[[ Entries supplied open ]]

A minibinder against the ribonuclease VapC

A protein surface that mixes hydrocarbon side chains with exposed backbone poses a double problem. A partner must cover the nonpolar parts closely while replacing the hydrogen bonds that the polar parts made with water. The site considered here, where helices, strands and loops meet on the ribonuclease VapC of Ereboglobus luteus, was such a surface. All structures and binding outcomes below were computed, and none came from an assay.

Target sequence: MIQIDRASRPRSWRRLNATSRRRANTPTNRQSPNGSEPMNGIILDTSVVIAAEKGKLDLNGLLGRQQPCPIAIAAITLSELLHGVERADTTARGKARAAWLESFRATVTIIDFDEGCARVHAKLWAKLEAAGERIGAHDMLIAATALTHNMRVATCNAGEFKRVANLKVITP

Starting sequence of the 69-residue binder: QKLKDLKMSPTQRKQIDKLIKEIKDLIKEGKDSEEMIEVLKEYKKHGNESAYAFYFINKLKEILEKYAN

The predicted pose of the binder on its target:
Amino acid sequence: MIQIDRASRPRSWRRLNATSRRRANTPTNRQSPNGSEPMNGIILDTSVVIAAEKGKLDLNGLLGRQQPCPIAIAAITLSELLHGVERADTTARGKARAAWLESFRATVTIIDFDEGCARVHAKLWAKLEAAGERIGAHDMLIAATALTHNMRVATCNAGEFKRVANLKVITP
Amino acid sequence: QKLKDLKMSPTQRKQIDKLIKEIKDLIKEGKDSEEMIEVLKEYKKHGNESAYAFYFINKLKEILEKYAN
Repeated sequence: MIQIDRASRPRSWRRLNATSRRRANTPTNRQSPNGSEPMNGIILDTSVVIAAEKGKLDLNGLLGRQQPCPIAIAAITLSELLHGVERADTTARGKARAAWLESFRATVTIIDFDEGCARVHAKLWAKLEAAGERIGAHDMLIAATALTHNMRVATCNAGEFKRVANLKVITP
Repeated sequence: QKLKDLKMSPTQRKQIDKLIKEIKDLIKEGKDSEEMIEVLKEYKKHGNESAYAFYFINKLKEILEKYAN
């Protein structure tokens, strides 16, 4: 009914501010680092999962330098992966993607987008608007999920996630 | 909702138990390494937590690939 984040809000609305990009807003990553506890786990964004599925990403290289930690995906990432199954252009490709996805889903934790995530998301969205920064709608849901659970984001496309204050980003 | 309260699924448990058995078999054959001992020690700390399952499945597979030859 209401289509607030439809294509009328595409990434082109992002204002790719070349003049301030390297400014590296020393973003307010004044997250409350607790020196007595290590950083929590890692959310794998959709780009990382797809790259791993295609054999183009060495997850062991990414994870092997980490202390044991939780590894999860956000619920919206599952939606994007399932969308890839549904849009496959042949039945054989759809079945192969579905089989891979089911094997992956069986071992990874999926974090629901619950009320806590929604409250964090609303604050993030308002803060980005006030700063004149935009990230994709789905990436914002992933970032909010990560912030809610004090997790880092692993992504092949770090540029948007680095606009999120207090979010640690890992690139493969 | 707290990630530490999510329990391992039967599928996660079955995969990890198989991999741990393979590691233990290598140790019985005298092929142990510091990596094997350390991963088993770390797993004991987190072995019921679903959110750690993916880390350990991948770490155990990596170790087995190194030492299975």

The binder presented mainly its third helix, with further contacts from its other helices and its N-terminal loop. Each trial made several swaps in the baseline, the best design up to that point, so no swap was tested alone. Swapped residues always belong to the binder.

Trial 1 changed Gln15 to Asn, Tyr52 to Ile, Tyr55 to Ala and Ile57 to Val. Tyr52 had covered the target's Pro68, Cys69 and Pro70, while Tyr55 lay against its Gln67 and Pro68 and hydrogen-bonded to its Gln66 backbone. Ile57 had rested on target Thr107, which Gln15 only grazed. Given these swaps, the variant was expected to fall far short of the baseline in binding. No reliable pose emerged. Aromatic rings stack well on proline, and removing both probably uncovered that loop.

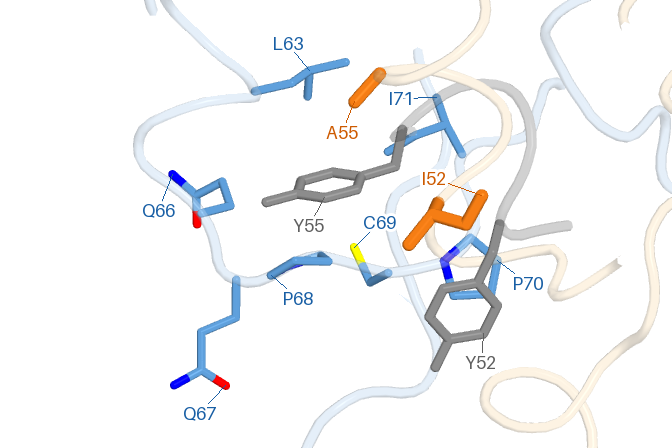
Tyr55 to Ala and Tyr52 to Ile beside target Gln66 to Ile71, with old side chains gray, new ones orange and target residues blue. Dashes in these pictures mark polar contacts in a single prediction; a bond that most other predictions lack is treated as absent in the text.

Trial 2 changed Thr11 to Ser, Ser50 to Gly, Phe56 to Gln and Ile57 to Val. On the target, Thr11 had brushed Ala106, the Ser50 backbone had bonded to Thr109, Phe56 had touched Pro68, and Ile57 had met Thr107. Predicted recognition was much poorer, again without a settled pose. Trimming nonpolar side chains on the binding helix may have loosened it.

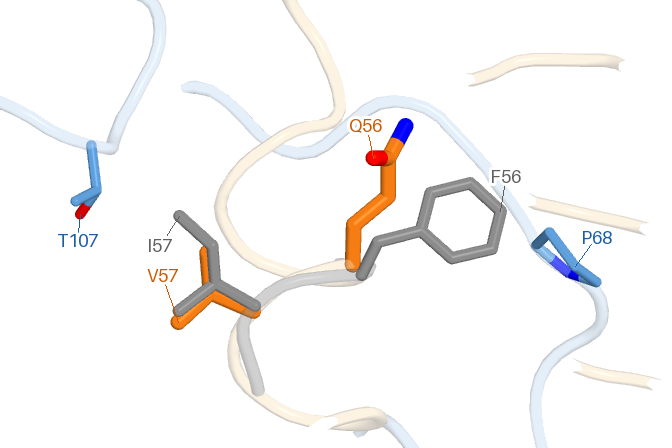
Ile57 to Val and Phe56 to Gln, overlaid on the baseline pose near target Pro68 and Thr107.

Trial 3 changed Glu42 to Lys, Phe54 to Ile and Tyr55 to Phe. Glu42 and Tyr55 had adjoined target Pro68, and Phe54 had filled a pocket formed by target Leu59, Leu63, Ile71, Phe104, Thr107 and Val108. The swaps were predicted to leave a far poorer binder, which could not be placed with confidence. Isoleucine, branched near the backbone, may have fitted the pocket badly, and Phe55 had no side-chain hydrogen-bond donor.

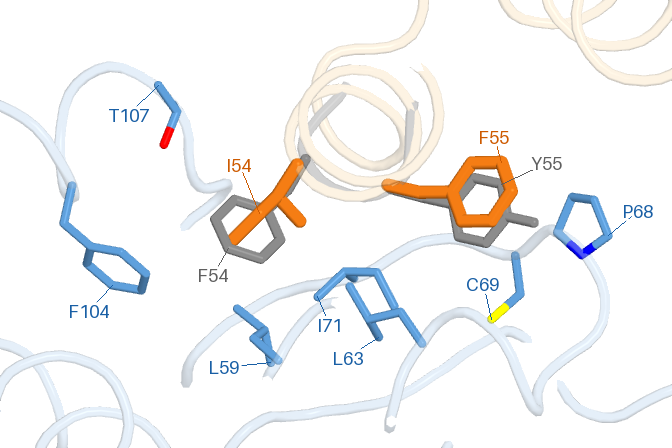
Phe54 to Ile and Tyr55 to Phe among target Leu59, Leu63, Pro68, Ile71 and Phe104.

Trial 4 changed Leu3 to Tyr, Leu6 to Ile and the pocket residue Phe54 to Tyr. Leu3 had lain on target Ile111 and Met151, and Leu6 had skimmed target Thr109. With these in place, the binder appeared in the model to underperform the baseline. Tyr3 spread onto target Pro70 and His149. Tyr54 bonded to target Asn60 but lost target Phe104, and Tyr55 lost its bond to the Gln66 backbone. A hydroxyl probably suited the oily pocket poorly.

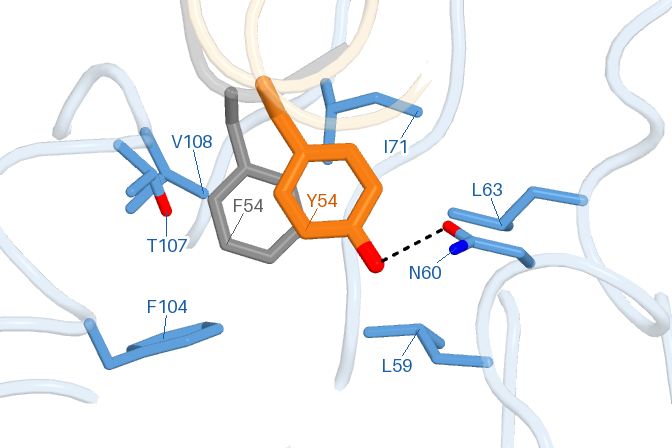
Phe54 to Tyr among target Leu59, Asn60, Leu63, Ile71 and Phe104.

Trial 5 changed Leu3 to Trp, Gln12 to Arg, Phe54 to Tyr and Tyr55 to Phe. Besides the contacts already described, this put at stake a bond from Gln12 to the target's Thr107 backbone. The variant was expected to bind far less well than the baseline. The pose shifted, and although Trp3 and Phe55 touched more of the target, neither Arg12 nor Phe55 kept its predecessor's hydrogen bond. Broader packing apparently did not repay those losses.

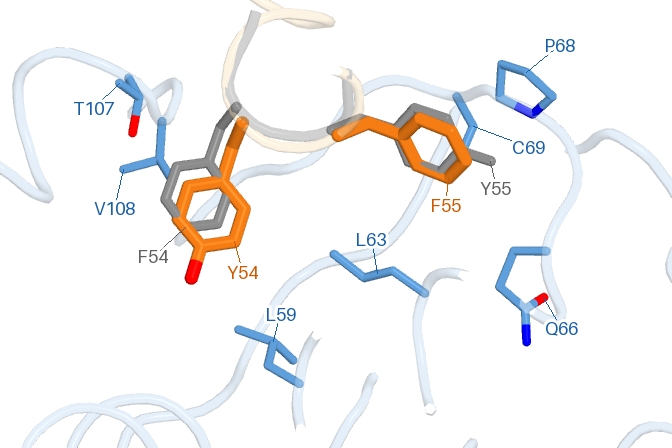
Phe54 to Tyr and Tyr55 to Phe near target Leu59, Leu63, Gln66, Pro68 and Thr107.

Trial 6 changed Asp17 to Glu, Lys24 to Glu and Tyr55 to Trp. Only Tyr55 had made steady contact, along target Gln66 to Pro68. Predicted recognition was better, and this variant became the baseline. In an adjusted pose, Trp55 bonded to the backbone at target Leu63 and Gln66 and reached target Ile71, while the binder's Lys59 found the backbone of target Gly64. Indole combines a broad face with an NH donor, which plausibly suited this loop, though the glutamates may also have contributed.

[[ Entries supplied closed ]]

> [Work instruction] Search the listing above for the string "Amino" and return each line it appears on.

> [Solution to the problem]
Amino acid sequence: MIQIDRASRPRSWRRLNATSRRRANTPTNRQSPNGSEPMNGIILDTSVVIAAEKGKLDLNGLLGRQQPCPIAIAAITLSELLHGVERADTTARGKARAAWLESFRATVTIIDFDEGCARVHAKLWAKLEAAGERIGAHDMLIAATALTHNMRVATCNAGEFKRVANLKVITP
Amino acid sequence: QKLKDLKMSPTQRKQIDKLIKEIKDLIKEGKDSEEMIEVLKEYKKHGNESAYAFYFINKLKEILEKYAN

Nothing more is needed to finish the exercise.